*** Opening of The data ***

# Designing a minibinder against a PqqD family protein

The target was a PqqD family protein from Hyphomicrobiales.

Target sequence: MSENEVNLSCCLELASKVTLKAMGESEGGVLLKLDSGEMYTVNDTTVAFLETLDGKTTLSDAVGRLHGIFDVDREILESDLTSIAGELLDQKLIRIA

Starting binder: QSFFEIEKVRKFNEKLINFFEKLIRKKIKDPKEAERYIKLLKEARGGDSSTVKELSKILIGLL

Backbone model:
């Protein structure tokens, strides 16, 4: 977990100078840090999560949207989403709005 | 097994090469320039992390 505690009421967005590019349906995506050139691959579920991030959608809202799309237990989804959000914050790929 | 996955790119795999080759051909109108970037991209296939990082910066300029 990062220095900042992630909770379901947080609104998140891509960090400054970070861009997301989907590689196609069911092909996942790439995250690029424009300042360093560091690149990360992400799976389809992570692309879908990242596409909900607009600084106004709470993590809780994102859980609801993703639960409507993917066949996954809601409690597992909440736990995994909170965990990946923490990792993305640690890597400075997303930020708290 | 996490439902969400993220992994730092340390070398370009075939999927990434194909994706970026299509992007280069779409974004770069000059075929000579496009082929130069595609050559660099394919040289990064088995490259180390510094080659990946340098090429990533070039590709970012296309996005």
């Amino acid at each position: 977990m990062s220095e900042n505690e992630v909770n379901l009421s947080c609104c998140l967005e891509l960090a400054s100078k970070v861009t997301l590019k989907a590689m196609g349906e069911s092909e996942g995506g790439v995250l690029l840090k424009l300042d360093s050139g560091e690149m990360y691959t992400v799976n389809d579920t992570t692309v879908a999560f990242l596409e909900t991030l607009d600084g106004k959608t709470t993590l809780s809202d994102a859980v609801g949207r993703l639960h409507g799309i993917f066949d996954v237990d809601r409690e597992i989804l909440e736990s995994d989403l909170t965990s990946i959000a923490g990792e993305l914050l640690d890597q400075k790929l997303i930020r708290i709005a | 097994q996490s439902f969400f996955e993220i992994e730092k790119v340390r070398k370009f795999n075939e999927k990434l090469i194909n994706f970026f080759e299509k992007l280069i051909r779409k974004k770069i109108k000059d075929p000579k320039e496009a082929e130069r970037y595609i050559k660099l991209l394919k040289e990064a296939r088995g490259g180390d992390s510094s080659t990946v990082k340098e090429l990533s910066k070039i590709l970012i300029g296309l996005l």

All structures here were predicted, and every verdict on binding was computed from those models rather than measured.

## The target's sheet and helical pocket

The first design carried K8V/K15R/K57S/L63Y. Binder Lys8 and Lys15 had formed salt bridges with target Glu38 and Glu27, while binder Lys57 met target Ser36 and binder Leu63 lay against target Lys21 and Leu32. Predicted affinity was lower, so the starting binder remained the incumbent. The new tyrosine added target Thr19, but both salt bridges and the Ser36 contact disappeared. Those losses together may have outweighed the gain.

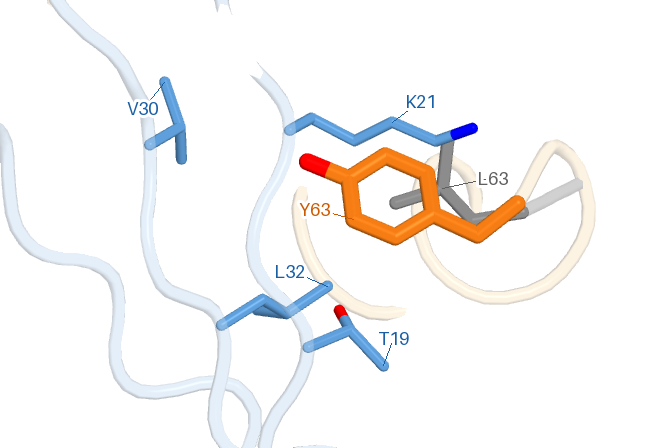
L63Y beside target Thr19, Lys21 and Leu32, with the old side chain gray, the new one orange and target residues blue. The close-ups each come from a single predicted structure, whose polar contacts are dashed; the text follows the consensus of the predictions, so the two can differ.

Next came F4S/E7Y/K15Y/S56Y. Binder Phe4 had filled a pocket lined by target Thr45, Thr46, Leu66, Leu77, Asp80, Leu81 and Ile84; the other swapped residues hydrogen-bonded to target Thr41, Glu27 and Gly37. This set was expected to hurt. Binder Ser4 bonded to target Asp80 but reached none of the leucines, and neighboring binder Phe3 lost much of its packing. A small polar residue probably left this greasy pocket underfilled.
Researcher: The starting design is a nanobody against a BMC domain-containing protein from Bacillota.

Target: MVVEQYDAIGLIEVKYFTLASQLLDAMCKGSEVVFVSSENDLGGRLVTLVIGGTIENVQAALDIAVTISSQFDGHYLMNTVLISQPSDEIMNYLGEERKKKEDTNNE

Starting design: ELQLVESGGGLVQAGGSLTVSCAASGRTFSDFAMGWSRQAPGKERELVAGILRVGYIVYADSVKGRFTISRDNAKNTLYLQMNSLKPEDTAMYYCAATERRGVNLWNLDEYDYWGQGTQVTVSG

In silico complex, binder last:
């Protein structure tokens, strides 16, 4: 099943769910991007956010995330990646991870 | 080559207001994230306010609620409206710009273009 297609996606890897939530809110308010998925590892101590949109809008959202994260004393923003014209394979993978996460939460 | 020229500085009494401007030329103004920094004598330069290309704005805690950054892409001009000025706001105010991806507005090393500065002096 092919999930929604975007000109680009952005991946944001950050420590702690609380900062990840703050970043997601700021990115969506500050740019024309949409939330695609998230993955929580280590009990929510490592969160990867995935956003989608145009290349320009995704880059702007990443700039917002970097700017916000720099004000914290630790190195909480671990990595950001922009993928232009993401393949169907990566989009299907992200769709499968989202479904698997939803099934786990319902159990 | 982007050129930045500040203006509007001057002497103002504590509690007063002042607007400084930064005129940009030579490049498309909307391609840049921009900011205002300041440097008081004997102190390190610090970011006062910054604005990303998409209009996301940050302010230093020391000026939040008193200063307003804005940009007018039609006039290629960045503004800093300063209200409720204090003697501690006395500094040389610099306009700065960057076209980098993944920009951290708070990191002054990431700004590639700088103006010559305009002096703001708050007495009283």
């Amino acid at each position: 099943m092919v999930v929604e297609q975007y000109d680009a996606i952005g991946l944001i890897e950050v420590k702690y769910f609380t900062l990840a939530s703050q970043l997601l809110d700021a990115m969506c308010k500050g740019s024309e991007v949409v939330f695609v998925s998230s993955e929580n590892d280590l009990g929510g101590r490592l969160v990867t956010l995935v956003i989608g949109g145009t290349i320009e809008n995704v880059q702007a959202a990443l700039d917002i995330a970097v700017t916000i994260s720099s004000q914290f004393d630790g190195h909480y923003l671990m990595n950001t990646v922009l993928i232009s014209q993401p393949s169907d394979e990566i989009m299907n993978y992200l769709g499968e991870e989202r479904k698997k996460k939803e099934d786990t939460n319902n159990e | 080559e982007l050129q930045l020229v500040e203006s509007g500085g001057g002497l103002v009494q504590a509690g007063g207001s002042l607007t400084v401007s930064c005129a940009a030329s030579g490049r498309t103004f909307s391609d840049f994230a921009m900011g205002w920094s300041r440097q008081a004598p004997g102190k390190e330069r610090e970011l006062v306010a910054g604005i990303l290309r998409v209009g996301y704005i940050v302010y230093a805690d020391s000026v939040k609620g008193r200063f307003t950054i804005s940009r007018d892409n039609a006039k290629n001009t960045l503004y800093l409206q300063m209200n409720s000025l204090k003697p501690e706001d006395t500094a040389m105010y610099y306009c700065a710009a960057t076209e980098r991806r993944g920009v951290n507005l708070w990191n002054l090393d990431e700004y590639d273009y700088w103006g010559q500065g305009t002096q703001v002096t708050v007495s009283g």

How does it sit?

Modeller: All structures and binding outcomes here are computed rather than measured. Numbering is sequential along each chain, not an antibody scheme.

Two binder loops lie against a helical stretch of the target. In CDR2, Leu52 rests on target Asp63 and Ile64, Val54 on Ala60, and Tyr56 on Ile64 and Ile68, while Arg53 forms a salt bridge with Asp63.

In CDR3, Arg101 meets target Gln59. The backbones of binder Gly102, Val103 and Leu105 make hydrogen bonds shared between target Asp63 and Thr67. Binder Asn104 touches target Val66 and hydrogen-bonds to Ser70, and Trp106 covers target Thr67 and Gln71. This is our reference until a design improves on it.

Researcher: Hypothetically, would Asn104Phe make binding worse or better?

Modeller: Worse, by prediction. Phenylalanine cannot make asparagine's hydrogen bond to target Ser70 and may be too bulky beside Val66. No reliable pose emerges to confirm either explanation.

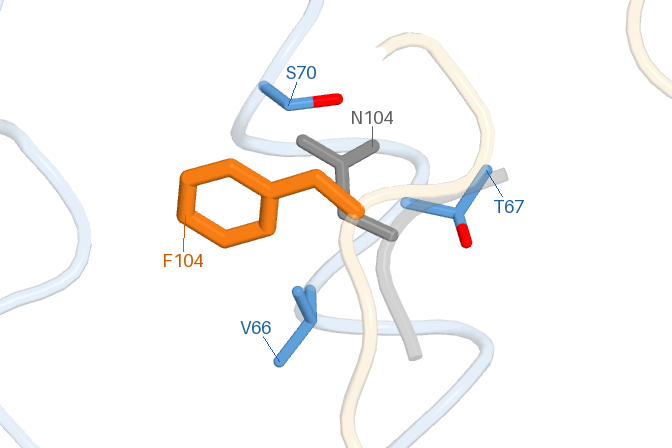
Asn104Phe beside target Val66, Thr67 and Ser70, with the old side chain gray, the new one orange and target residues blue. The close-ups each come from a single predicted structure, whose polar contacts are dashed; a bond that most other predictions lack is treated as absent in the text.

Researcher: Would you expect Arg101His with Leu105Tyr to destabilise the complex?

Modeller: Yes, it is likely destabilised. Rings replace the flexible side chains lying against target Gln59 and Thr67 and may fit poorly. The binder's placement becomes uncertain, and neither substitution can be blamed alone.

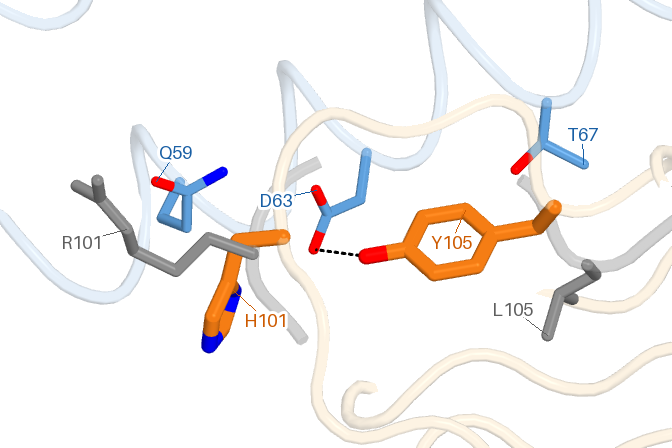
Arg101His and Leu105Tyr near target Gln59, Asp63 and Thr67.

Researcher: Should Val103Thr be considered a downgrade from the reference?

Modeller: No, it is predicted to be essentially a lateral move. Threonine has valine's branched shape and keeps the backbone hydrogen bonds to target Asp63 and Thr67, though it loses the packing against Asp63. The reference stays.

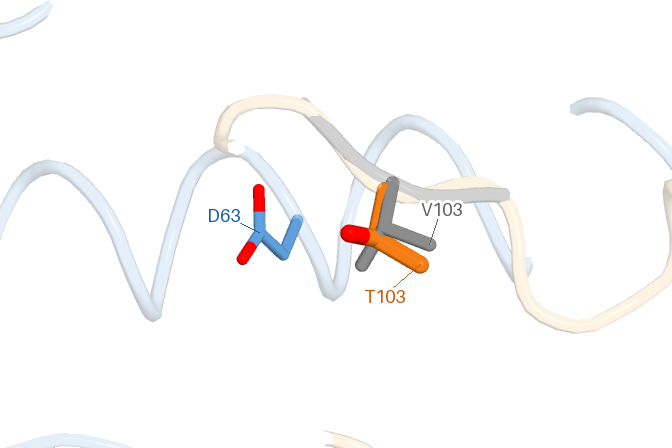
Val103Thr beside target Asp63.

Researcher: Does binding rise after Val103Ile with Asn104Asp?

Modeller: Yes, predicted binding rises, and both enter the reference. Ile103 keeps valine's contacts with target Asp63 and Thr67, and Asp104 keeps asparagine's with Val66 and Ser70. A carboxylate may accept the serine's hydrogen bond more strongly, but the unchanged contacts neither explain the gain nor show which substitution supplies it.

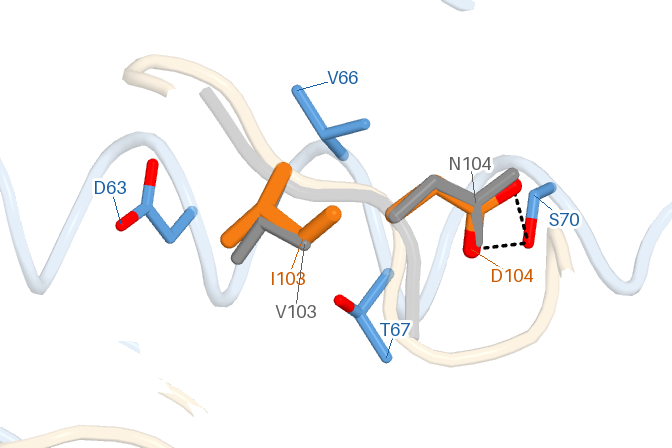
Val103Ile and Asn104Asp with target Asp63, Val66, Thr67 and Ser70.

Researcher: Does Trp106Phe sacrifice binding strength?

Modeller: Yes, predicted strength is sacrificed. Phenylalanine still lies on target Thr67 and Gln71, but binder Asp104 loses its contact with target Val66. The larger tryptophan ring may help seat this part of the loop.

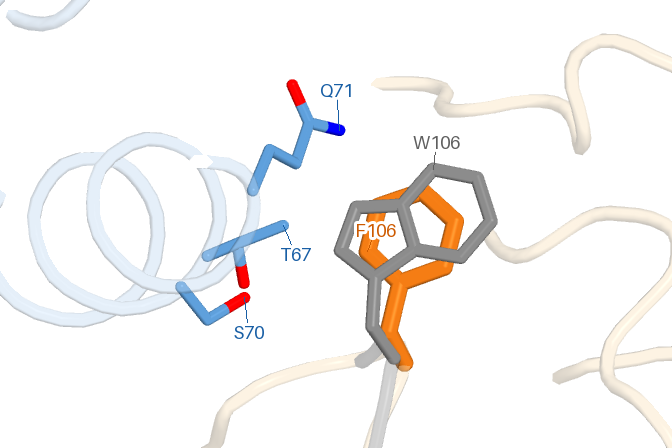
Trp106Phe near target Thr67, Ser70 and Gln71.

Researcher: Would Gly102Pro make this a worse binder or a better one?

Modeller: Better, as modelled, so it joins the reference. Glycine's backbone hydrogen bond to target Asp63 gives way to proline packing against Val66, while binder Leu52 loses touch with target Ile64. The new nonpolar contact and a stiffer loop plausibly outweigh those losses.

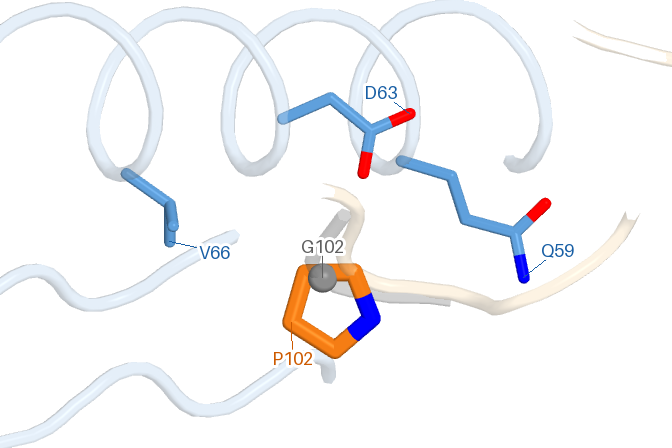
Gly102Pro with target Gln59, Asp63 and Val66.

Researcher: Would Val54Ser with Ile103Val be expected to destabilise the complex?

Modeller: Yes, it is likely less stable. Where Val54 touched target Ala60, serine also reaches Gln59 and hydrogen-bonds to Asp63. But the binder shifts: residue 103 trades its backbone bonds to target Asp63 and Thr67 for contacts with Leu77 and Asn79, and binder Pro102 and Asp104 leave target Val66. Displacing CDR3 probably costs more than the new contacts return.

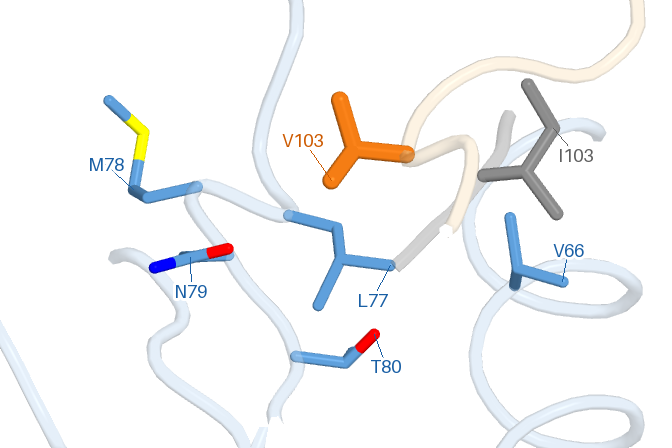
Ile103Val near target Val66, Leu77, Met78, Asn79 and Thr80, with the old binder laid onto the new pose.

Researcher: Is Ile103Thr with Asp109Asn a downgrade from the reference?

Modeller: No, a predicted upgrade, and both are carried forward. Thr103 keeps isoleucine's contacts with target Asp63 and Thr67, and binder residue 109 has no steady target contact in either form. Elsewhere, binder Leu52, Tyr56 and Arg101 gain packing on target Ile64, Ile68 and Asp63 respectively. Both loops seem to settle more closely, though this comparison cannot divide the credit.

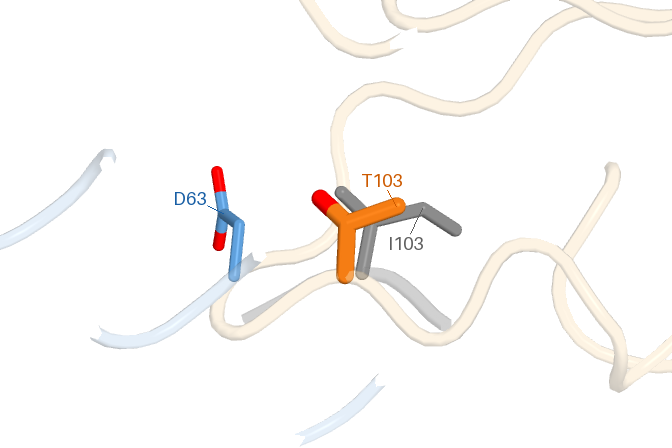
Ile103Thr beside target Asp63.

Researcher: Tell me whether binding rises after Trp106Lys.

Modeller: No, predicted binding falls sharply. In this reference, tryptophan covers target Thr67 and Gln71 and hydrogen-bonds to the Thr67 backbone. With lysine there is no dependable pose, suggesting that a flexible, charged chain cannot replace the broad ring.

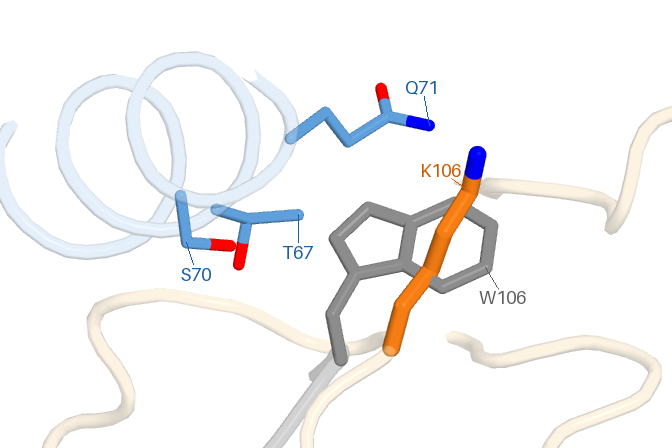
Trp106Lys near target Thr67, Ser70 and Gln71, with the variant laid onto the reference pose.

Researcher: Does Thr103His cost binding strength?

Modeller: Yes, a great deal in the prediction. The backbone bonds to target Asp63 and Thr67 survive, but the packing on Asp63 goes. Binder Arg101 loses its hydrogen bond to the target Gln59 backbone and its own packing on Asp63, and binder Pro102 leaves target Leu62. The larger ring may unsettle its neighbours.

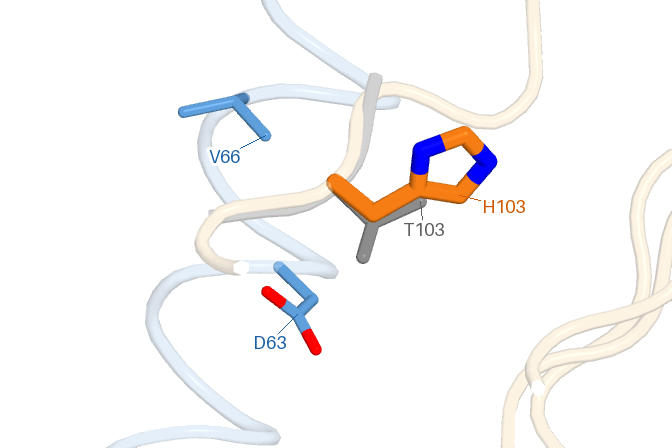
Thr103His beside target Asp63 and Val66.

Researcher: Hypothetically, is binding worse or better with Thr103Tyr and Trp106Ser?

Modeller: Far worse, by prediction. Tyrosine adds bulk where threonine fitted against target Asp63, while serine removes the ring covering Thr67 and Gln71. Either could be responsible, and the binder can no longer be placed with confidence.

*** Close of The data ***

→ The task: Search the lines above for the string "measured" and copy each line that has it.

→ Solution to this problem:
All structures here were predicted, and every verdict on binding was computed from those models rather than measured.
Modeller: All structures and binding outcomes here are computed rather than measured. Numbering is sequential along each chain, not an antibody scheme.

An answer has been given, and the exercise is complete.